● **The data**:

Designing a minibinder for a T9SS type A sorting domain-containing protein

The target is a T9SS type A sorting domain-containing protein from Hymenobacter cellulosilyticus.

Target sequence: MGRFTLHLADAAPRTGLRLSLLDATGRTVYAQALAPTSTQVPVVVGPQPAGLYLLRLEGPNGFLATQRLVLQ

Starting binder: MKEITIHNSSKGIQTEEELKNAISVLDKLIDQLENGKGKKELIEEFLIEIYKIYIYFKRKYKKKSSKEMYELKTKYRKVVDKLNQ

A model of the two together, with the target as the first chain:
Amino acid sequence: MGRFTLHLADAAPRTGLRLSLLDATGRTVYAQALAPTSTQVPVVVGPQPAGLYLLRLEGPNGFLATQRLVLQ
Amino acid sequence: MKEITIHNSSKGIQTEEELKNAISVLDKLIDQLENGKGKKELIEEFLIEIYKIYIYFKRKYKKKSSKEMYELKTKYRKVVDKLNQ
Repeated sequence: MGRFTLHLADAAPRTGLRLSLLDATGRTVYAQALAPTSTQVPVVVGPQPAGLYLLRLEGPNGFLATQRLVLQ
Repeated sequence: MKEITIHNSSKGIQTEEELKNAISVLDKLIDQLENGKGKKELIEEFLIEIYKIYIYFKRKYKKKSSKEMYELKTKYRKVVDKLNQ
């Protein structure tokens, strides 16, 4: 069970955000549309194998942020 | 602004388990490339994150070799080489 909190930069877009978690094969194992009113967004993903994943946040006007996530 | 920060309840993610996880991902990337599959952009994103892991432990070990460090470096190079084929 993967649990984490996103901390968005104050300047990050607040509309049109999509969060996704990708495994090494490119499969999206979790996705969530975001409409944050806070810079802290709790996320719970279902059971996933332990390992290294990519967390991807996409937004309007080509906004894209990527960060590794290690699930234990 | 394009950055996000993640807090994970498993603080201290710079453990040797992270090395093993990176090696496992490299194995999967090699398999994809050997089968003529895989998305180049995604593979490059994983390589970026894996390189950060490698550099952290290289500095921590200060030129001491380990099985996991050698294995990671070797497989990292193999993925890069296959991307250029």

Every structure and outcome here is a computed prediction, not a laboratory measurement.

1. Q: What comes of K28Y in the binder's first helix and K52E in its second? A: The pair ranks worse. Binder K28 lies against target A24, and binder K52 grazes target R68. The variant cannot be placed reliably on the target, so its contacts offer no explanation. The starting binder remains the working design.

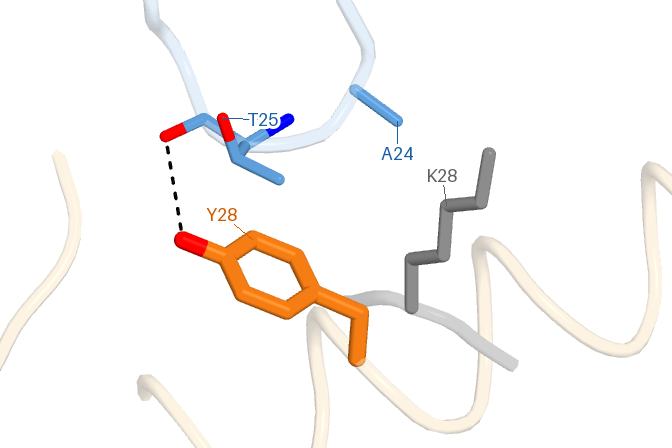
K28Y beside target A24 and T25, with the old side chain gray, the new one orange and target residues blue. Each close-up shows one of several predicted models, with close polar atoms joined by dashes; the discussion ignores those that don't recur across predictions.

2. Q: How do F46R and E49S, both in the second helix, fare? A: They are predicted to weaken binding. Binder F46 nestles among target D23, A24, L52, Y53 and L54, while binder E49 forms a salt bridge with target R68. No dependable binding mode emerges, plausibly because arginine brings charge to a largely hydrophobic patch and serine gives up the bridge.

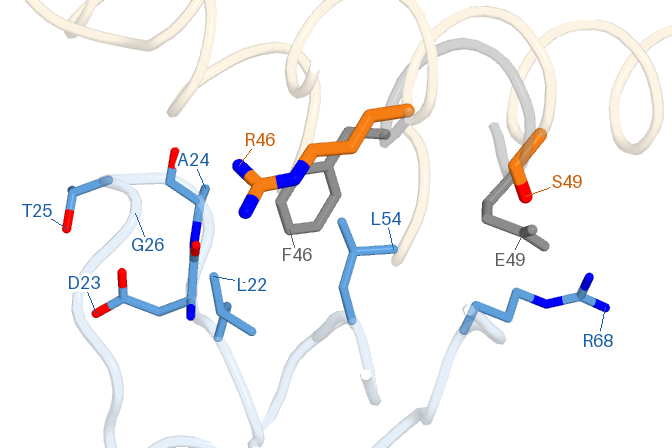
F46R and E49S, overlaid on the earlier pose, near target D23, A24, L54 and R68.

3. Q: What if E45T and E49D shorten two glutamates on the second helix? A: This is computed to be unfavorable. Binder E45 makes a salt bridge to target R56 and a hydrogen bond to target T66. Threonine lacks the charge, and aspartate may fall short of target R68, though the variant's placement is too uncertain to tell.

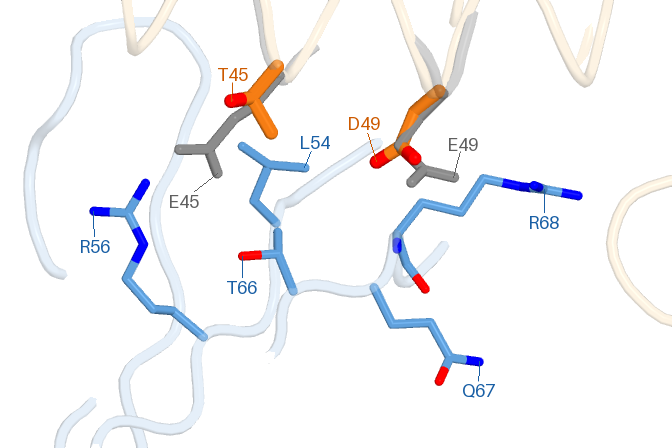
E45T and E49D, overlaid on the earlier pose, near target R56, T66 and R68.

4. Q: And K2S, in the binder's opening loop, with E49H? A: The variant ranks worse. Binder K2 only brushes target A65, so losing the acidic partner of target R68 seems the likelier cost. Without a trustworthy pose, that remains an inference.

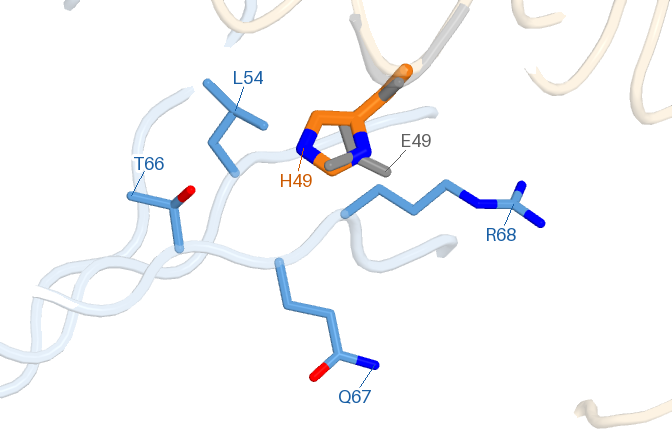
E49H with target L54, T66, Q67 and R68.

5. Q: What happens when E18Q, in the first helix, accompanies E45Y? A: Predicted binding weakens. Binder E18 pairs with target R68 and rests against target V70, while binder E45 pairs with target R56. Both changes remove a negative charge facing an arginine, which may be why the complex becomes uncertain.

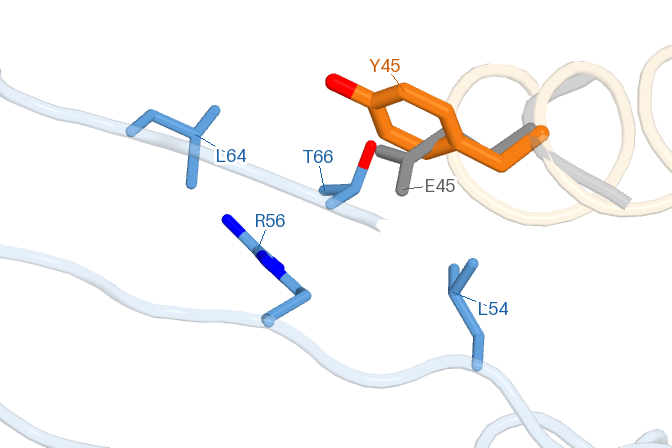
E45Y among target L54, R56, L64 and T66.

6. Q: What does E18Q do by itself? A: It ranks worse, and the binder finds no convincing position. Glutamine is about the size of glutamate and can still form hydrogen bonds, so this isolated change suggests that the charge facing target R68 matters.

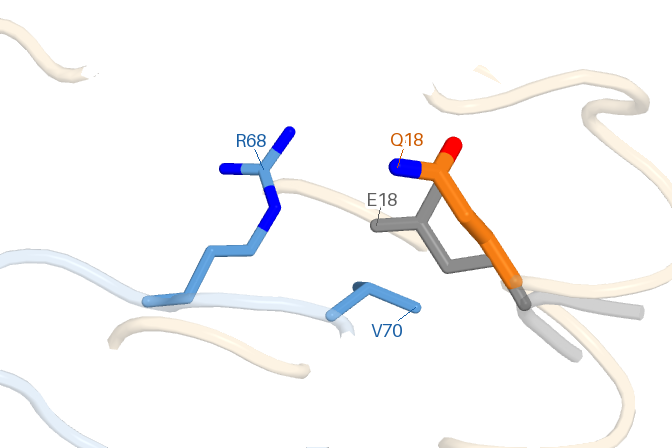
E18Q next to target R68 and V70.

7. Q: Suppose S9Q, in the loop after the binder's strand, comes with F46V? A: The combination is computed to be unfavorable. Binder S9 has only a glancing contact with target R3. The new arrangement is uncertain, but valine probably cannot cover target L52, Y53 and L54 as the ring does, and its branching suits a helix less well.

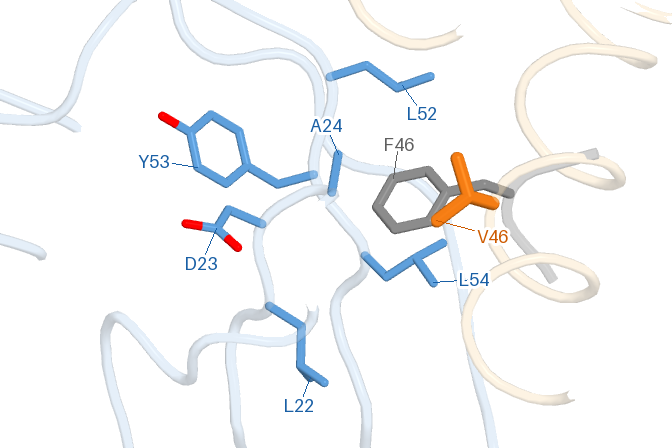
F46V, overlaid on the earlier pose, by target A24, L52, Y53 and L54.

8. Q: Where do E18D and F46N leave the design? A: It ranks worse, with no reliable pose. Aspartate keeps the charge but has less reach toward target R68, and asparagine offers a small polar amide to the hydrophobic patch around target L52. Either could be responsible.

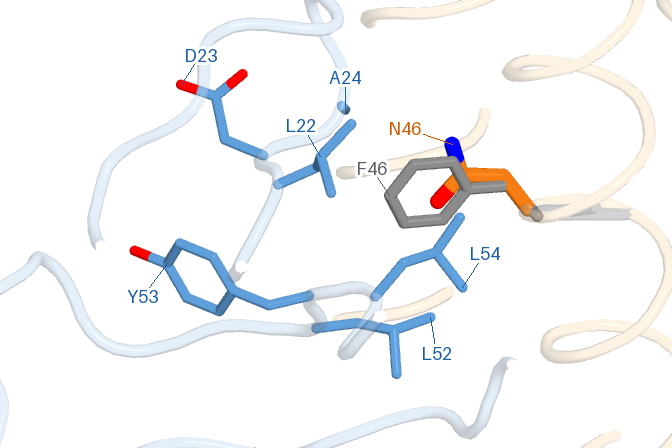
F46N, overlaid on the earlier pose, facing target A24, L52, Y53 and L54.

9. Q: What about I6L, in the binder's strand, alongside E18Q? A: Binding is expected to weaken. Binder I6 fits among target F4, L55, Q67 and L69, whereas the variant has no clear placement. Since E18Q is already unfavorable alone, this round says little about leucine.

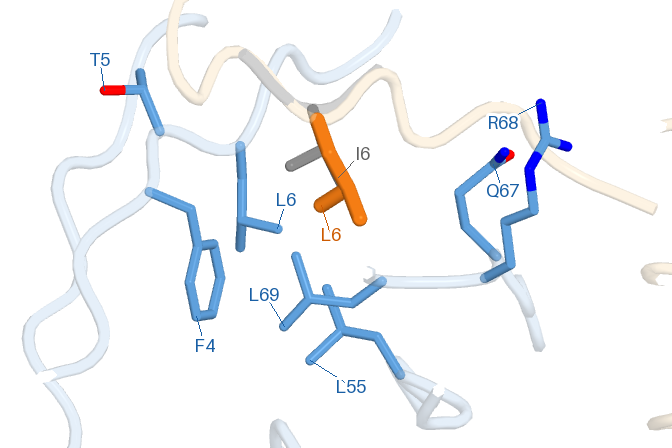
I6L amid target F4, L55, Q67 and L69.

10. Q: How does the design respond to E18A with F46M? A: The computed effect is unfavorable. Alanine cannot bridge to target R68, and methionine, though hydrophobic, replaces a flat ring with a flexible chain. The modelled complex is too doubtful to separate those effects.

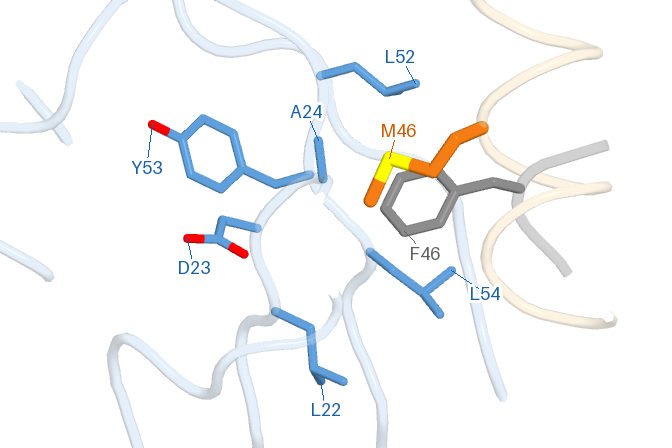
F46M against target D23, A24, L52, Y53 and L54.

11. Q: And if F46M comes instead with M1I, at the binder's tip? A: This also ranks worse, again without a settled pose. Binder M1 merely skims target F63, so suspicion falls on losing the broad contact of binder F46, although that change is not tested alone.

--

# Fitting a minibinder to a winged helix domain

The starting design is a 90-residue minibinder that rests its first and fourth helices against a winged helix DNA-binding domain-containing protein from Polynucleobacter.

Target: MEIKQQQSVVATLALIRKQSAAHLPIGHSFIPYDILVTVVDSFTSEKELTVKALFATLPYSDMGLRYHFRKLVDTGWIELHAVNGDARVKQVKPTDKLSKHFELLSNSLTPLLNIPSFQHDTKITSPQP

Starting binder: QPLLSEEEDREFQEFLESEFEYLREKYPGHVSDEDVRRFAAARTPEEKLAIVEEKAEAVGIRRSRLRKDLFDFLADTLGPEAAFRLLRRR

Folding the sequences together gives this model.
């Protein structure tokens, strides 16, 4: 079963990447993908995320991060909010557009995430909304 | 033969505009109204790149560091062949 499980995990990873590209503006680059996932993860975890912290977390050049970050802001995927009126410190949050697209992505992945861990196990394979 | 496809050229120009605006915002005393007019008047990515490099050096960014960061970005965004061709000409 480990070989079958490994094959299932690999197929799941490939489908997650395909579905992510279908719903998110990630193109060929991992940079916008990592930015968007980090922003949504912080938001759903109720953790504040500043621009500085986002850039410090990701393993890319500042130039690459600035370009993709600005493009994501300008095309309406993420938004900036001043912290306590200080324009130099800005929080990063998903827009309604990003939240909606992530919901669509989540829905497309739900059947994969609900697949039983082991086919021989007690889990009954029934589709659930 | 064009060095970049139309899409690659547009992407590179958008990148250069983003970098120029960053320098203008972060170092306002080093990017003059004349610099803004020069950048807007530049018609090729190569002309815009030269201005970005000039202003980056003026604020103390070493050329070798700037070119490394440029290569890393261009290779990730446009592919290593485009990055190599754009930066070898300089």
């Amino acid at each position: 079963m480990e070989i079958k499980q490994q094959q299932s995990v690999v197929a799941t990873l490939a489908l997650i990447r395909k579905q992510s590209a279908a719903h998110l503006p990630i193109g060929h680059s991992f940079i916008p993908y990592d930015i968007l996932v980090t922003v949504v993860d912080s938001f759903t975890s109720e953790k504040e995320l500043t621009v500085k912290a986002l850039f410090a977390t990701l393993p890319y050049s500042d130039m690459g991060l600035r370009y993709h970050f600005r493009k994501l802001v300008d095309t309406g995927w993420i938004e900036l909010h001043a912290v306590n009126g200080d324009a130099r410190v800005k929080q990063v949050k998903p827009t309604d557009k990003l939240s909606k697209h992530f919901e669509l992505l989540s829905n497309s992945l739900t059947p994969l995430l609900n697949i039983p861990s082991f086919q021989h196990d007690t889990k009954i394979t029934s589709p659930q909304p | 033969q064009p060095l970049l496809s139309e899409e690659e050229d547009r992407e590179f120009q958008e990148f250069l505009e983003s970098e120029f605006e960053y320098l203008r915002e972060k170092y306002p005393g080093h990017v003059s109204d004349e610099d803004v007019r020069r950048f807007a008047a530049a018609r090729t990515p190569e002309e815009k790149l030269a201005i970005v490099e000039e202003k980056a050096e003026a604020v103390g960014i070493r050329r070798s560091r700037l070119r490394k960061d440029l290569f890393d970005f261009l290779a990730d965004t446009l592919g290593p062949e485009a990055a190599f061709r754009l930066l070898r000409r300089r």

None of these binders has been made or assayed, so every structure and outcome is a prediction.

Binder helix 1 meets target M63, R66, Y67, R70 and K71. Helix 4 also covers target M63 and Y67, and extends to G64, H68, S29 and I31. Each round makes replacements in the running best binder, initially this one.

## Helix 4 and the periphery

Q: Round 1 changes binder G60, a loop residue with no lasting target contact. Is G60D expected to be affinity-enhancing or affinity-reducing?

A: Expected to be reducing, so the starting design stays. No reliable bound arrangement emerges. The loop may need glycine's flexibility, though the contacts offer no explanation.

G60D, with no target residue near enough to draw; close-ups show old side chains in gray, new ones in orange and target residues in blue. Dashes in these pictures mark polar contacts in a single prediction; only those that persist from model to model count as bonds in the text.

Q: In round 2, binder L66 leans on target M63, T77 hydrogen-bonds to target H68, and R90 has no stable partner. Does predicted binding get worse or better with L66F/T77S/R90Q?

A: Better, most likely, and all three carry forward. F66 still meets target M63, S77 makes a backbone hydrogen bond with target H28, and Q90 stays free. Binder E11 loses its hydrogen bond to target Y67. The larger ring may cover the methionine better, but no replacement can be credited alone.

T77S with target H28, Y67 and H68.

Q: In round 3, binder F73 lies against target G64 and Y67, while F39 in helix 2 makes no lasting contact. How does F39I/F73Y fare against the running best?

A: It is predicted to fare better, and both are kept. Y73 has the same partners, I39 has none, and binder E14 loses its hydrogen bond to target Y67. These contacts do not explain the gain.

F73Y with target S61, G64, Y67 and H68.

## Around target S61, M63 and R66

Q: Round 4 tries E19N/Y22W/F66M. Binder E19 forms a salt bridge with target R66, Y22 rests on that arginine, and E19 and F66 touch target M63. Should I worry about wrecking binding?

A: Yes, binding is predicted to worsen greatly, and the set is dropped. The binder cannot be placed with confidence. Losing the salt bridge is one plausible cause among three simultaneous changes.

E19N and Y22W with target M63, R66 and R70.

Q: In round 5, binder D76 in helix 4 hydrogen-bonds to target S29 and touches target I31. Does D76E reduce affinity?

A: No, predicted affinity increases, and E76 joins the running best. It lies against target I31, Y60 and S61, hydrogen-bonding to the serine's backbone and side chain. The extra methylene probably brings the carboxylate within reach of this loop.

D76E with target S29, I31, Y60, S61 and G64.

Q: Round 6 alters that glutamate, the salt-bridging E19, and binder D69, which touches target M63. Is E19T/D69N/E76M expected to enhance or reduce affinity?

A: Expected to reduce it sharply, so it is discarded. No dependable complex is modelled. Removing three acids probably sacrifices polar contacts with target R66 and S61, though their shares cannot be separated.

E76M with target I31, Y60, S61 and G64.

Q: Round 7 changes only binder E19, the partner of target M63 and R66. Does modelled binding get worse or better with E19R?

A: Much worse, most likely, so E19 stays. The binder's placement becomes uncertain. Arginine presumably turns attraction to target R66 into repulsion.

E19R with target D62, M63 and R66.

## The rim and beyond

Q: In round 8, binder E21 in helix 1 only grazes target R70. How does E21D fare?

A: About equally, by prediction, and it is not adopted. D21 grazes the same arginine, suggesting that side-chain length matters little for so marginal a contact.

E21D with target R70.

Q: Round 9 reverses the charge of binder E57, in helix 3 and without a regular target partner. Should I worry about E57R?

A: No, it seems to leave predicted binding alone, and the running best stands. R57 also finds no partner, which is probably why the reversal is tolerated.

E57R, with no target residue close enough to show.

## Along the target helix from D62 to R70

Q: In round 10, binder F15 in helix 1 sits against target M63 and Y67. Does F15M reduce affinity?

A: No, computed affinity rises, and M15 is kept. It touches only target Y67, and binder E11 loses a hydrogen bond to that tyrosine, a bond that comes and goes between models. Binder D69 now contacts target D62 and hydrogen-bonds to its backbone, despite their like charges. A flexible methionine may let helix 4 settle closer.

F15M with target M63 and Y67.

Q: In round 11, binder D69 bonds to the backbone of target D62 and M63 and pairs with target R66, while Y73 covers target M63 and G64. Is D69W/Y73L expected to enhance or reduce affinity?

● **Action item**:
Each line of the material that has the word "enough" belongs in the answer.

● **Solution**:
G60D, with no target residue near enough to draw; close-ups show old side chains in gray, new ones in orange and target residues in blue. Dashes in these pictures mark polar contacts in a single prediction; only those that persist from model to model count as bonds in the text.
E57R, with no target residue close enough to show.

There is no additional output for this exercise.